This second PCC will build upon the already successful London Bridge Risk PCC (LBR) and will offer numerous extensions in the coverage it can write and the way in which those obligations can be funded, alongside an improved execution of collateralised transactions.
Lloyd’s second PCC (LB2) will provide an access point for qualifying institutional investors to deploy funds in a tax transparent way within the Lloyd’s market. Lloyd’s members and managing agents will be able to use LB2 to manage their capital and risk management requirements by attracting new sources of capital and reinsurance protection.
LB2 is also authorised for three additional capacities:
For a Corporate Member, in addition to writing quota share reinsurance, it will also be able to write excess of loss coverages.
For a syndicate, it will be able to provide collateralised reinsurance, on both an excess of loss and quota share basis.
For all structures it will be able to fund the reinsurance obligation through the offer, by the segregated cells of the PCC, of either preference share or debt securities.

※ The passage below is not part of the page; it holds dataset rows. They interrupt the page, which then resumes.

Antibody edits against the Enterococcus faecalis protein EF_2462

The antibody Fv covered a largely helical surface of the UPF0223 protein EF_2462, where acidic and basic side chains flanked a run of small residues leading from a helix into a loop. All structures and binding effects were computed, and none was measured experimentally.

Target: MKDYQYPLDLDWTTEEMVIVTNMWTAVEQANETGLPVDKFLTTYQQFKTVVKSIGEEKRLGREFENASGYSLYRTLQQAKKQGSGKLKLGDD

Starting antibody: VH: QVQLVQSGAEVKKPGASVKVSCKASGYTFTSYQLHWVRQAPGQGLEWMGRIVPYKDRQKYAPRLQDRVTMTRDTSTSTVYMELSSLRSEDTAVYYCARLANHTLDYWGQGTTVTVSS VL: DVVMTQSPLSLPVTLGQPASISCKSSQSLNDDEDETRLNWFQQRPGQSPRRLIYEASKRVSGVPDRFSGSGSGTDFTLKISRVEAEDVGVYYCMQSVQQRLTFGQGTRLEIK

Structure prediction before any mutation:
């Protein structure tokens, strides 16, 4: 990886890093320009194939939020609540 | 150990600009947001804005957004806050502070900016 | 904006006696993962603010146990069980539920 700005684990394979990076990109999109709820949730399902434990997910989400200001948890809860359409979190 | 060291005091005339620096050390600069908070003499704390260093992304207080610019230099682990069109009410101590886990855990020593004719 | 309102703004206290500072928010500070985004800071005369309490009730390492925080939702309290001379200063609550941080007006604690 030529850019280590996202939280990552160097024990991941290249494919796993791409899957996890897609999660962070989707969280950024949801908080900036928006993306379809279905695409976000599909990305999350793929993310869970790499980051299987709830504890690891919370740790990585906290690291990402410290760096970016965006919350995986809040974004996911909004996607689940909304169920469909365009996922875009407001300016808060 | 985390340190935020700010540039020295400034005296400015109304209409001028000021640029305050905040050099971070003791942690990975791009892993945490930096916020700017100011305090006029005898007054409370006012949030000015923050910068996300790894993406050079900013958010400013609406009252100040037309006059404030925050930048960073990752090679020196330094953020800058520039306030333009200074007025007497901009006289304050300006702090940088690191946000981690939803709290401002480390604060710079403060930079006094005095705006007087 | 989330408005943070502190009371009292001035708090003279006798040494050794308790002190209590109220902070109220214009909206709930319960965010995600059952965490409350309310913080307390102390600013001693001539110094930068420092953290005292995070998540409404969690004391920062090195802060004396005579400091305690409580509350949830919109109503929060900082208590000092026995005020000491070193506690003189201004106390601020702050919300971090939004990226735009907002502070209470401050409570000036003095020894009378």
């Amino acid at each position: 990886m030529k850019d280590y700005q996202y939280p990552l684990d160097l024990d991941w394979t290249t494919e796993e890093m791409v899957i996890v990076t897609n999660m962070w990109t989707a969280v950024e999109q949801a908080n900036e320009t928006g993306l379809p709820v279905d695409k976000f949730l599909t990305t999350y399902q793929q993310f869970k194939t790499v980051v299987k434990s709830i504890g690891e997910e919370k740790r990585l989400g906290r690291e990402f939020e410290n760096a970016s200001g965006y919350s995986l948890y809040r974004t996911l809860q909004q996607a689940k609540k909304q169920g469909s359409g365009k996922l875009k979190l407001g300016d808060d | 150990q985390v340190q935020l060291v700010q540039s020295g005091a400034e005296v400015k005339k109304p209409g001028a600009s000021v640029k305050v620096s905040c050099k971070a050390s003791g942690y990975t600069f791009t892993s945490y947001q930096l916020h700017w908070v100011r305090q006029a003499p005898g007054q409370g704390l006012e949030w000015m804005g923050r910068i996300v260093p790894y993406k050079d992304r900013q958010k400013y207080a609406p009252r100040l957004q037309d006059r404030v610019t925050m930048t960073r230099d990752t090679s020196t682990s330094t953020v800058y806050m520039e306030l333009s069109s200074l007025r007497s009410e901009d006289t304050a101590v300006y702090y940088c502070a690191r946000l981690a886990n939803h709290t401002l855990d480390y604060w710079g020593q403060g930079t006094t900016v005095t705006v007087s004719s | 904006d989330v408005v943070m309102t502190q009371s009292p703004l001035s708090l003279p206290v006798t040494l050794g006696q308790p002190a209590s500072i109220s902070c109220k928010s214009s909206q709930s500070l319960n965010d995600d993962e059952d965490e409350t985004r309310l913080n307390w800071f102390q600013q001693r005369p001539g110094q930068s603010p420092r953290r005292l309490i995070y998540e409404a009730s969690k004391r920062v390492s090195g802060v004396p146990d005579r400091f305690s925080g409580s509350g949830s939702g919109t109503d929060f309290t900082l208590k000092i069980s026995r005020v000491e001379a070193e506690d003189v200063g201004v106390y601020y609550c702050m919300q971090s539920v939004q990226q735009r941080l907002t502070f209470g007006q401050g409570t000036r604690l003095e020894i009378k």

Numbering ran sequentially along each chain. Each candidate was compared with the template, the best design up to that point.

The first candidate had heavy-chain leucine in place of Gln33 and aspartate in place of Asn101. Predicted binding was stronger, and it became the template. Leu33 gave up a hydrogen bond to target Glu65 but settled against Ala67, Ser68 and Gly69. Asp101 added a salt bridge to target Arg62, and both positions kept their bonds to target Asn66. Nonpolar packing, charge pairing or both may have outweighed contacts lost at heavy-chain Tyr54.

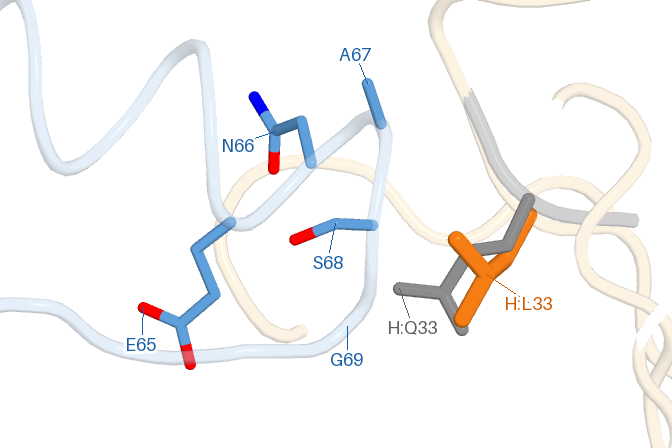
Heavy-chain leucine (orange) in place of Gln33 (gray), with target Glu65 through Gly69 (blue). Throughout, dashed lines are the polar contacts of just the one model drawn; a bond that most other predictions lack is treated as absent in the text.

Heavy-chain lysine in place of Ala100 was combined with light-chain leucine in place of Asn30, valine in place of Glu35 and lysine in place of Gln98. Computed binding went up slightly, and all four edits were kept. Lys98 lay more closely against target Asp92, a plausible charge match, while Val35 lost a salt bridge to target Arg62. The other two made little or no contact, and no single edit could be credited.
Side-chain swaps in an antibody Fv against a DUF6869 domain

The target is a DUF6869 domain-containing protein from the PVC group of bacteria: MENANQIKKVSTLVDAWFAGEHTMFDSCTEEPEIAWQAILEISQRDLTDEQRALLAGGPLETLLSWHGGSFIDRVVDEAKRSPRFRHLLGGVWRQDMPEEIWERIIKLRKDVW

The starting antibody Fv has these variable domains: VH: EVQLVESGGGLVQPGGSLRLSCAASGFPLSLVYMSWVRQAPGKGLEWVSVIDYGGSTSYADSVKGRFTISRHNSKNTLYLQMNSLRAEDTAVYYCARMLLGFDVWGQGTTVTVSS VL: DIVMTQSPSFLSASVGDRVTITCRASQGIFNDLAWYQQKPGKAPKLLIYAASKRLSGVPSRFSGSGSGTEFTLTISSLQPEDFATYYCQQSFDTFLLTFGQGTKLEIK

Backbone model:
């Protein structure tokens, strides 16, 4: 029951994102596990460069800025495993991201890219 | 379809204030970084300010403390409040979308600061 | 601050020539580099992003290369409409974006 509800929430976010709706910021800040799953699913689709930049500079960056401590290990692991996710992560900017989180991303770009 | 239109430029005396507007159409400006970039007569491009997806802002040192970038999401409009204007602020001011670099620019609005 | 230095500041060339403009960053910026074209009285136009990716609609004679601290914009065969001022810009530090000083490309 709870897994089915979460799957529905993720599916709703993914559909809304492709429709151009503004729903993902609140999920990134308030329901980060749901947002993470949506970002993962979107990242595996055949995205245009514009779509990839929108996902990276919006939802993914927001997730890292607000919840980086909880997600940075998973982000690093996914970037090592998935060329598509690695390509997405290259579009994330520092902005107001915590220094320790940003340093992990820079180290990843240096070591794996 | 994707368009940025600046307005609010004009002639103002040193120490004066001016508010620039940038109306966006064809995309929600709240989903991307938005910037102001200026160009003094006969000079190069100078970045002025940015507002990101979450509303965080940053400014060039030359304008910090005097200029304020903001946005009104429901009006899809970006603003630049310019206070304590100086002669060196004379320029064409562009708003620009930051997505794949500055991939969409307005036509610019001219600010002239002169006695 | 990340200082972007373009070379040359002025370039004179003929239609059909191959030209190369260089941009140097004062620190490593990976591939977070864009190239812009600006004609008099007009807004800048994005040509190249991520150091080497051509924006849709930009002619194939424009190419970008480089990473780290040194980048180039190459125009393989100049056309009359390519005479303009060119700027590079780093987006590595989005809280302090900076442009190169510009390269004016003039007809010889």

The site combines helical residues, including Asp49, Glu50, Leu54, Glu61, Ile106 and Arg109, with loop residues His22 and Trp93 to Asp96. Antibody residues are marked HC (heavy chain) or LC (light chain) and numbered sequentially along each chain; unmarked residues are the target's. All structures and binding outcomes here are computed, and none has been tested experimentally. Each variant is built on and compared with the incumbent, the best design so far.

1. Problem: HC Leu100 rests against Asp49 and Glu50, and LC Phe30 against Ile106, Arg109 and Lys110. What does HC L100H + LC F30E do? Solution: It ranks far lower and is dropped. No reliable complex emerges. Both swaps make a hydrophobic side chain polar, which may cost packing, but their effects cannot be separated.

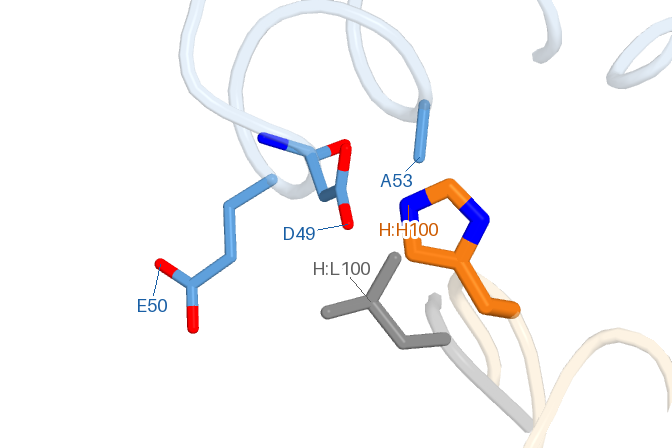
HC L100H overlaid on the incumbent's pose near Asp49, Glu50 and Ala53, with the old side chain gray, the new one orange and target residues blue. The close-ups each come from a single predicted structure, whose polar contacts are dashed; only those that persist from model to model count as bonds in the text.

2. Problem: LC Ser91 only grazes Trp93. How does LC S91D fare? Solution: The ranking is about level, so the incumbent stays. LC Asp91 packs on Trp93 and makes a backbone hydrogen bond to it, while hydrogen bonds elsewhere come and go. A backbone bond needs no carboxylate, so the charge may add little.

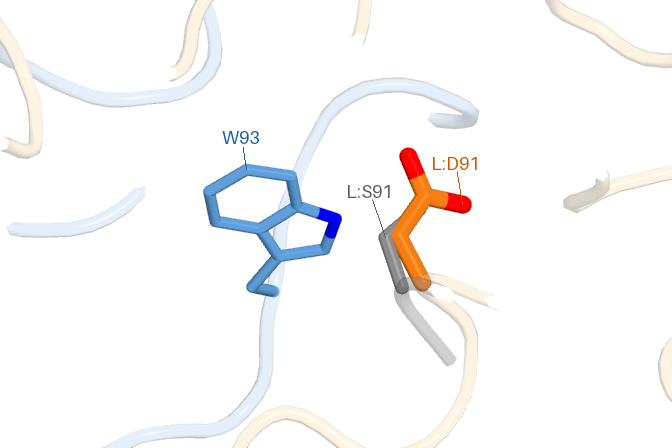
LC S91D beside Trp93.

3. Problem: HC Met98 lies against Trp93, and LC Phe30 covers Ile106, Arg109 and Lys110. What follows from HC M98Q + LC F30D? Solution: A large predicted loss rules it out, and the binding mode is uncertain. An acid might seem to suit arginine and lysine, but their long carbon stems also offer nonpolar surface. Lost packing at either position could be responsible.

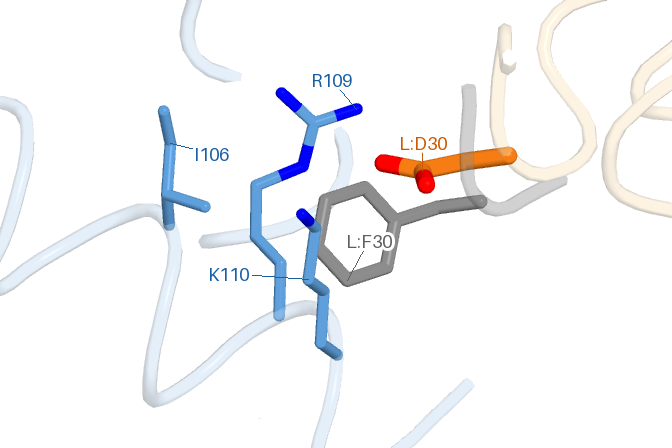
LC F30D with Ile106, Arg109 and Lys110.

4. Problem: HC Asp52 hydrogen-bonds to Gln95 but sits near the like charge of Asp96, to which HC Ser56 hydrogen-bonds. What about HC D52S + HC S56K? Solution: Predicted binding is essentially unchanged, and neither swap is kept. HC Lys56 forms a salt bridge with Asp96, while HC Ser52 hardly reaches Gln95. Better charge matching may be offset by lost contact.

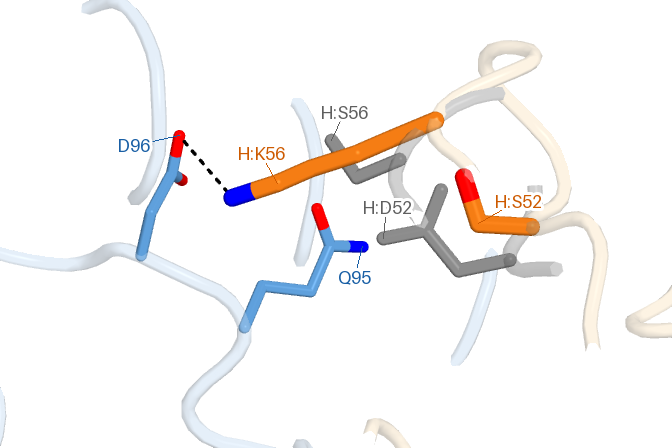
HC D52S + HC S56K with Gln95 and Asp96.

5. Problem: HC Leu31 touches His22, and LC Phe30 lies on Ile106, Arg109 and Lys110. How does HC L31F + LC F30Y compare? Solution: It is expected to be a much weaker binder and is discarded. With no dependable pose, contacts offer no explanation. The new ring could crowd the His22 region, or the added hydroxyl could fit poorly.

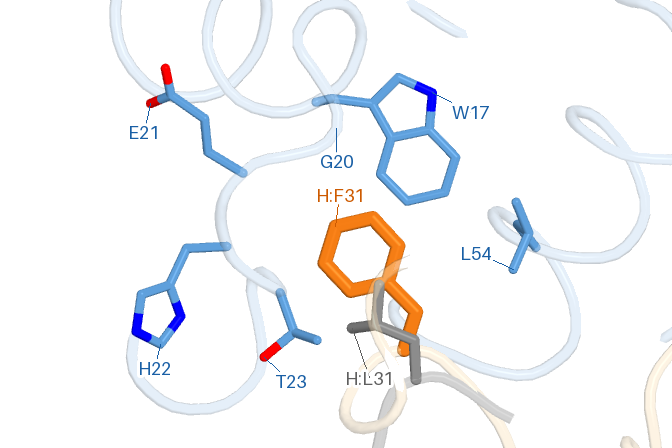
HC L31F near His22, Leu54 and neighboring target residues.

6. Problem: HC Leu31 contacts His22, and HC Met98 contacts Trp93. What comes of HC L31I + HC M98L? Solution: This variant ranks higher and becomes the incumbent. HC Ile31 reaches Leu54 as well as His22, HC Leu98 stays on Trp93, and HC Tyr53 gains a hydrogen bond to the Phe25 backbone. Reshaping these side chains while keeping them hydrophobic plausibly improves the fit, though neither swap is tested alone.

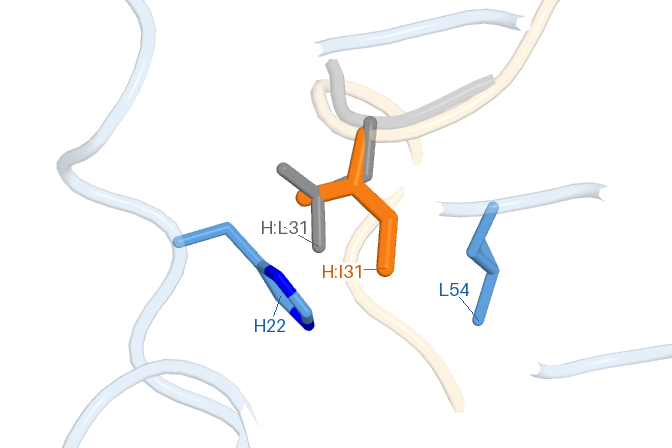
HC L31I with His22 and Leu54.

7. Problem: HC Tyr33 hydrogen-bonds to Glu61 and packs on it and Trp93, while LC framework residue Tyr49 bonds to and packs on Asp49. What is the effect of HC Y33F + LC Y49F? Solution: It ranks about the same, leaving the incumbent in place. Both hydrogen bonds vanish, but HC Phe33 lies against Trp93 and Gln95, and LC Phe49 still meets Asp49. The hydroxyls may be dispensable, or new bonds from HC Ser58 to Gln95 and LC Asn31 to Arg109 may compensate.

Lloyd’s of London has also developed a set of mandatory terms for the principal transaction documentation alongside th PRA and FCA. These will provide greater commercial flexibility while maintaining regulatory compliance. This will be conducted through a Scope of Permissions that enables new cells to be set up and reinsurance written without any additional regulatory approval – providing these permissions are complied with.
The insurance management services for LB2 will be provided by Artex Capital Solutions, who are the market leaders in the management of ILS vehicles and operate across multiple jurisdictions.